▶ Given records
◆ ◆ ◆ ◆ ◆ ◆ ◆

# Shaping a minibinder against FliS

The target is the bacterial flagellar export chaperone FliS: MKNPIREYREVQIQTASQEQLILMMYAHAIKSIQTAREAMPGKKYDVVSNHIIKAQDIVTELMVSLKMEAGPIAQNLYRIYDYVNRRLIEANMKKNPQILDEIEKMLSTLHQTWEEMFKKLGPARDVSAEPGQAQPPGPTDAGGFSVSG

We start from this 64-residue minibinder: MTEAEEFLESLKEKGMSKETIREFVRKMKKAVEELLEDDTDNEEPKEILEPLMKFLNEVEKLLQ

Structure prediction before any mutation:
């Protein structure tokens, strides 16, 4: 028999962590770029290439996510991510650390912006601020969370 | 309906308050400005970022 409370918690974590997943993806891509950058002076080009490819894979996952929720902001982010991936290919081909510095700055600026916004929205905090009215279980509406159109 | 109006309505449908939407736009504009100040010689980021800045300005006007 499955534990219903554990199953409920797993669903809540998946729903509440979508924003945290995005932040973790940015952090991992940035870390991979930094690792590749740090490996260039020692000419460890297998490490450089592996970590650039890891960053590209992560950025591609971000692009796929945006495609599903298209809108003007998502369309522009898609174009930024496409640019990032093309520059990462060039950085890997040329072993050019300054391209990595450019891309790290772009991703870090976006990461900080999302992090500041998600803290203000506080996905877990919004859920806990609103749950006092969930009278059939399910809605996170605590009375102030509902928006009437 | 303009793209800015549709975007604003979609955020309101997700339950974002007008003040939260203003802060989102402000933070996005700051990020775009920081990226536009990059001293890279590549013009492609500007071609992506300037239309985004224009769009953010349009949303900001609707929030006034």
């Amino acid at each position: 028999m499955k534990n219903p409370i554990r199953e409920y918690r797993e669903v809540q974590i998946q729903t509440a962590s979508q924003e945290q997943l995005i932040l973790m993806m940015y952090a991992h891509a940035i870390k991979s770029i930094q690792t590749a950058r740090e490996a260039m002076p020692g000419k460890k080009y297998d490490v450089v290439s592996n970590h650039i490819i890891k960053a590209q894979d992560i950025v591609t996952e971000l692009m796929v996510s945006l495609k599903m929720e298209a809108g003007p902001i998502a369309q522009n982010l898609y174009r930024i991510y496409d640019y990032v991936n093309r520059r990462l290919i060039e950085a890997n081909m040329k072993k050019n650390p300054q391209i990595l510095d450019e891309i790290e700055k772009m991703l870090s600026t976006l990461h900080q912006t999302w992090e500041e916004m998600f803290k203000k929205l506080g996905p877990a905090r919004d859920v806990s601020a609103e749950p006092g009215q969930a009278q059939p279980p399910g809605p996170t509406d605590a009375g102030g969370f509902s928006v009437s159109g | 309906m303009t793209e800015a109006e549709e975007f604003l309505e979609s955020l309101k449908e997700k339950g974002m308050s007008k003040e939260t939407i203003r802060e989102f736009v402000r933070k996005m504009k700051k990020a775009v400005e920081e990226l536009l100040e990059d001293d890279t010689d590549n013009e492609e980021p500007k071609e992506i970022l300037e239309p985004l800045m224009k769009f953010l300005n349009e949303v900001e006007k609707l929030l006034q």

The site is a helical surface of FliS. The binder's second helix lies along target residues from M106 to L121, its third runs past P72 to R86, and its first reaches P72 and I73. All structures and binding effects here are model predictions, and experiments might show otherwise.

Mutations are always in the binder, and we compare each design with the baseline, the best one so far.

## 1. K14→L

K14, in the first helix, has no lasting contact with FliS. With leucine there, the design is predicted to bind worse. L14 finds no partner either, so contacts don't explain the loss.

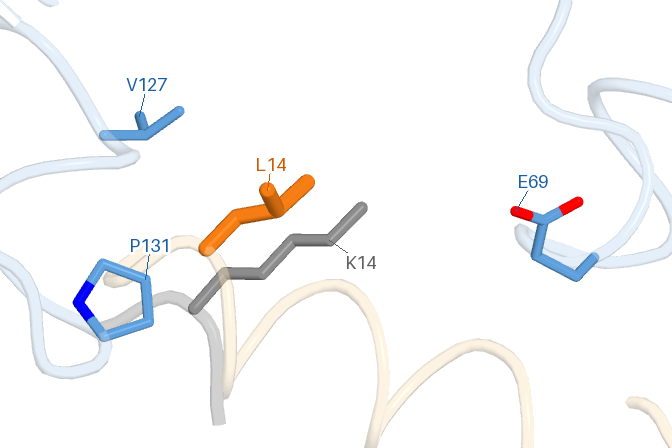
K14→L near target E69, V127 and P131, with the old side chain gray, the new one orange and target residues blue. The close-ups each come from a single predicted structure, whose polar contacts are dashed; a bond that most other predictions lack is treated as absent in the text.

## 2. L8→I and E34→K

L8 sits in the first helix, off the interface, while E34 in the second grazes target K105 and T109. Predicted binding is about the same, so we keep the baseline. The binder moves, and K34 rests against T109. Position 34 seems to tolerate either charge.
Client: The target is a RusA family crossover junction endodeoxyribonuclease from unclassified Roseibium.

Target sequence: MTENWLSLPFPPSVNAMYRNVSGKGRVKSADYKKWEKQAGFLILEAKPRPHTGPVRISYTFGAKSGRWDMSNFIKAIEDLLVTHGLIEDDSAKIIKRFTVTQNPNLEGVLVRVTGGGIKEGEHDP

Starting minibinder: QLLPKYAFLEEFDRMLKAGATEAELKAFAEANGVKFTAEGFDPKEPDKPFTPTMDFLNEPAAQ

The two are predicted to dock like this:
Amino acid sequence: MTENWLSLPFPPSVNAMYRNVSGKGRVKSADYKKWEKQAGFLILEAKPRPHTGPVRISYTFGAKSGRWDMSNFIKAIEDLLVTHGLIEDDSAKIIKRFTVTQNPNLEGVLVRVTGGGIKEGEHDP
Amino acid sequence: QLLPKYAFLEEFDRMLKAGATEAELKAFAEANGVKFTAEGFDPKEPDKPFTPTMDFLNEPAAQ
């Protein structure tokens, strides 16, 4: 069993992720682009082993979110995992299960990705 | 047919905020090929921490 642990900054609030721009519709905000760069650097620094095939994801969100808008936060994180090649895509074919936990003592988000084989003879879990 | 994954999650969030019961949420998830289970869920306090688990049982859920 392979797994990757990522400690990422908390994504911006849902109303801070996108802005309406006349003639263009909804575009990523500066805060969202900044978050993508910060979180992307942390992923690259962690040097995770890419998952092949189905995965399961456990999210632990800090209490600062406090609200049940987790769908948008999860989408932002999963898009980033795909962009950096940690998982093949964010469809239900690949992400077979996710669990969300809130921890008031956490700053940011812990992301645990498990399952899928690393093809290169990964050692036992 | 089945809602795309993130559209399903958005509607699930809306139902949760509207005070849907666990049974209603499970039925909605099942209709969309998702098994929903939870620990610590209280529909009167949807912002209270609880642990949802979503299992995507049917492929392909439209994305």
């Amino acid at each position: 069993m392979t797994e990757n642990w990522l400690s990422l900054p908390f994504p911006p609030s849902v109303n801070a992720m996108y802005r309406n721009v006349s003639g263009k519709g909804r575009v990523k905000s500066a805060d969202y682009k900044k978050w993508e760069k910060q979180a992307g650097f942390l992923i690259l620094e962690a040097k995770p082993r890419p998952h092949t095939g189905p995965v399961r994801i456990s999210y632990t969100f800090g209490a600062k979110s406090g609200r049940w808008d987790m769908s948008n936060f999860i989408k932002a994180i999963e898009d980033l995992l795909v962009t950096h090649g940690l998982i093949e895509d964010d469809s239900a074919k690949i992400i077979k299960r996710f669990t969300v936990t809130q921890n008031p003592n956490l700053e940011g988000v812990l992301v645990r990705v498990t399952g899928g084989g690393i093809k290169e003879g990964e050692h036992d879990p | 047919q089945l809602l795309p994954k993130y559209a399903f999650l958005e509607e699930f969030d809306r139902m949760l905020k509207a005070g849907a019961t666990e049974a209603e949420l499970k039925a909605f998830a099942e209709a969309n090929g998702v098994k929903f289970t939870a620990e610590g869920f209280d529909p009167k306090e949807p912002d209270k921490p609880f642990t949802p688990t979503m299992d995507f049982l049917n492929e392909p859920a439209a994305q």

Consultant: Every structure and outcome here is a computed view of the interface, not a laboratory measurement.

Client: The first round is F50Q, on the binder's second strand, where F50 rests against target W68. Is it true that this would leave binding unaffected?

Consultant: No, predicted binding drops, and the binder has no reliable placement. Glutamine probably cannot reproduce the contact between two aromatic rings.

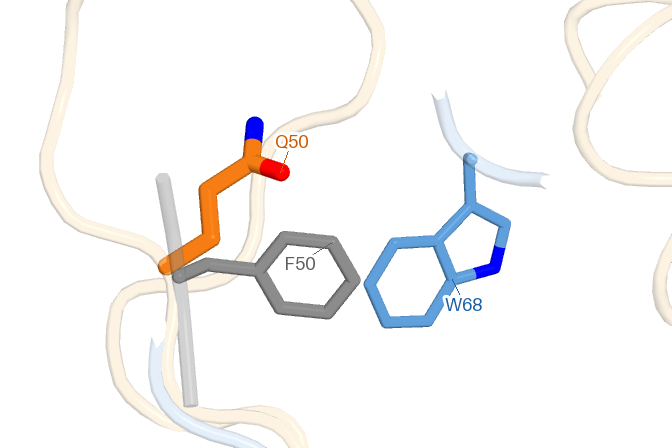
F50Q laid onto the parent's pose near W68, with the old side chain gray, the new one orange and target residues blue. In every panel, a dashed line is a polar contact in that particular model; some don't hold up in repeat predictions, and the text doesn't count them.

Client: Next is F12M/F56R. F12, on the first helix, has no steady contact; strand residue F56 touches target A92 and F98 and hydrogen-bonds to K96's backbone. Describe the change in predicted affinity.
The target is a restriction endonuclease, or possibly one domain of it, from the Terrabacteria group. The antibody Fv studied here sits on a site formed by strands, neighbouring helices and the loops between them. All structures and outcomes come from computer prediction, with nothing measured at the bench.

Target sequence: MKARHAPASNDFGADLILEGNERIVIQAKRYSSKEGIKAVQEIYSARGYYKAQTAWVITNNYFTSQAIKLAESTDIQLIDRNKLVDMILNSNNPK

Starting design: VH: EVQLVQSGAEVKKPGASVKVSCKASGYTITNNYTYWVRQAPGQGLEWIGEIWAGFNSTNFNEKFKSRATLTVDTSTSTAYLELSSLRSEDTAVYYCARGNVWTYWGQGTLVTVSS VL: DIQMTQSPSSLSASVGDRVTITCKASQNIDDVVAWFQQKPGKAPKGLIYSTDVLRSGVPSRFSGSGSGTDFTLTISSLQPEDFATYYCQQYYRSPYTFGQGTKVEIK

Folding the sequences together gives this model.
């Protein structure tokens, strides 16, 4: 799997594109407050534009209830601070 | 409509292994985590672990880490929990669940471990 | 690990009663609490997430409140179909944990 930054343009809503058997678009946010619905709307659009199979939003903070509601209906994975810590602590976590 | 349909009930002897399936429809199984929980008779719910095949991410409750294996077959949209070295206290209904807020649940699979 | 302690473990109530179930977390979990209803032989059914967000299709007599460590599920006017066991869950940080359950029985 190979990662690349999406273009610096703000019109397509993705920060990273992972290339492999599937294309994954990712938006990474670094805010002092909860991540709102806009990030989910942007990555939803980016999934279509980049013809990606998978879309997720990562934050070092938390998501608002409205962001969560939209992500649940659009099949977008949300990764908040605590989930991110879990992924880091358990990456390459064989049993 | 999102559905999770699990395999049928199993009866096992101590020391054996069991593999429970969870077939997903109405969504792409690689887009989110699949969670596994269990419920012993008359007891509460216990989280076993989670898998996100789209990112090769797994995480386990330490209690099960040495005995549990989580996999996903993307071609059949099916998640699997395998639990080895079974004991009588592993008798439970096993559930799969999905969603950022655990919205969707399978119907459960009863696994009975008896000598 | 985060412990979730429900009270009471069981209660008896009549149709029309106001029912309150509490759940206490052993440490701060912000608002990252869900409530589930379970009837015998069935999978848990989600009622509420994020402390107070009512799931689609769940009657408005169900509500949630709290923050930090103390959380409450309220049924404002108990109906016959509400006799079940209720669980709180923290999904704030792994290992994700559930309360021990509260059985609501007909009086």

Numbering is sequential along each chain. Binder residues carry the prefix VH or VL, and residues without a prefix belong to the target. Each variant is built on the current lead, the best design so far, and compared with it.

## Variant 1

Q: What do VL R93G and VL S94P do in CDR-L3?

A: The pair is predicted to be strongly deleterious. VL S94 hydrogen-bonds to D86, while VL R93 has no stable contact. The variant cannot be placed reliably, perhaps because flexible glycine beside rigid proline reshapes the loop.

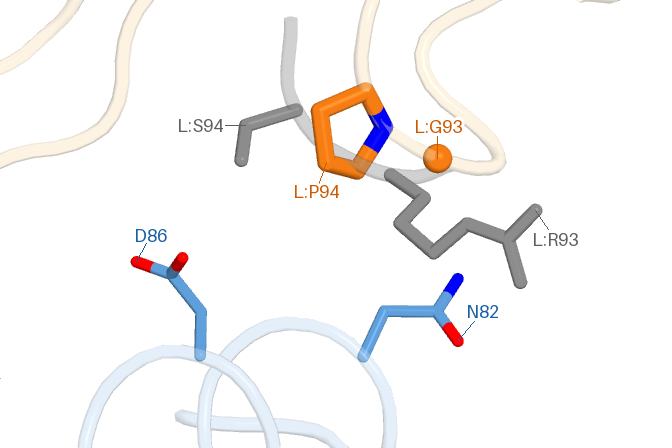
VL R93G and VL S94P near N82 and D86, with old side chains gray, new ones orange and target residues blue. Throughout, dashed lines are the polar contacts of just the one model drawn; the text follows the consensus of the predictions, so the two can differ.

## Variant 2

◆ ◆ ◆ ◆ ◆ ◆ ◆

▶ Exercise details
Every line in the data above that contains the word "minibinder" should be copied.

▶ Completed task
# Shaping a minibinder against FliS
We start from this 64-residue minibinder: MTEAEEFLESLKEKGMSKETIREFVRKMKKAVEELLEDDTDNEEPKEILEPLMKFLNEVEKLLQ
Starting minibinder: QLLPKYAFLEEFDRMLKAGATEAELKAFAEANGVKFTAEGFDPKEPDKPFTPTMDFLNEPAAQ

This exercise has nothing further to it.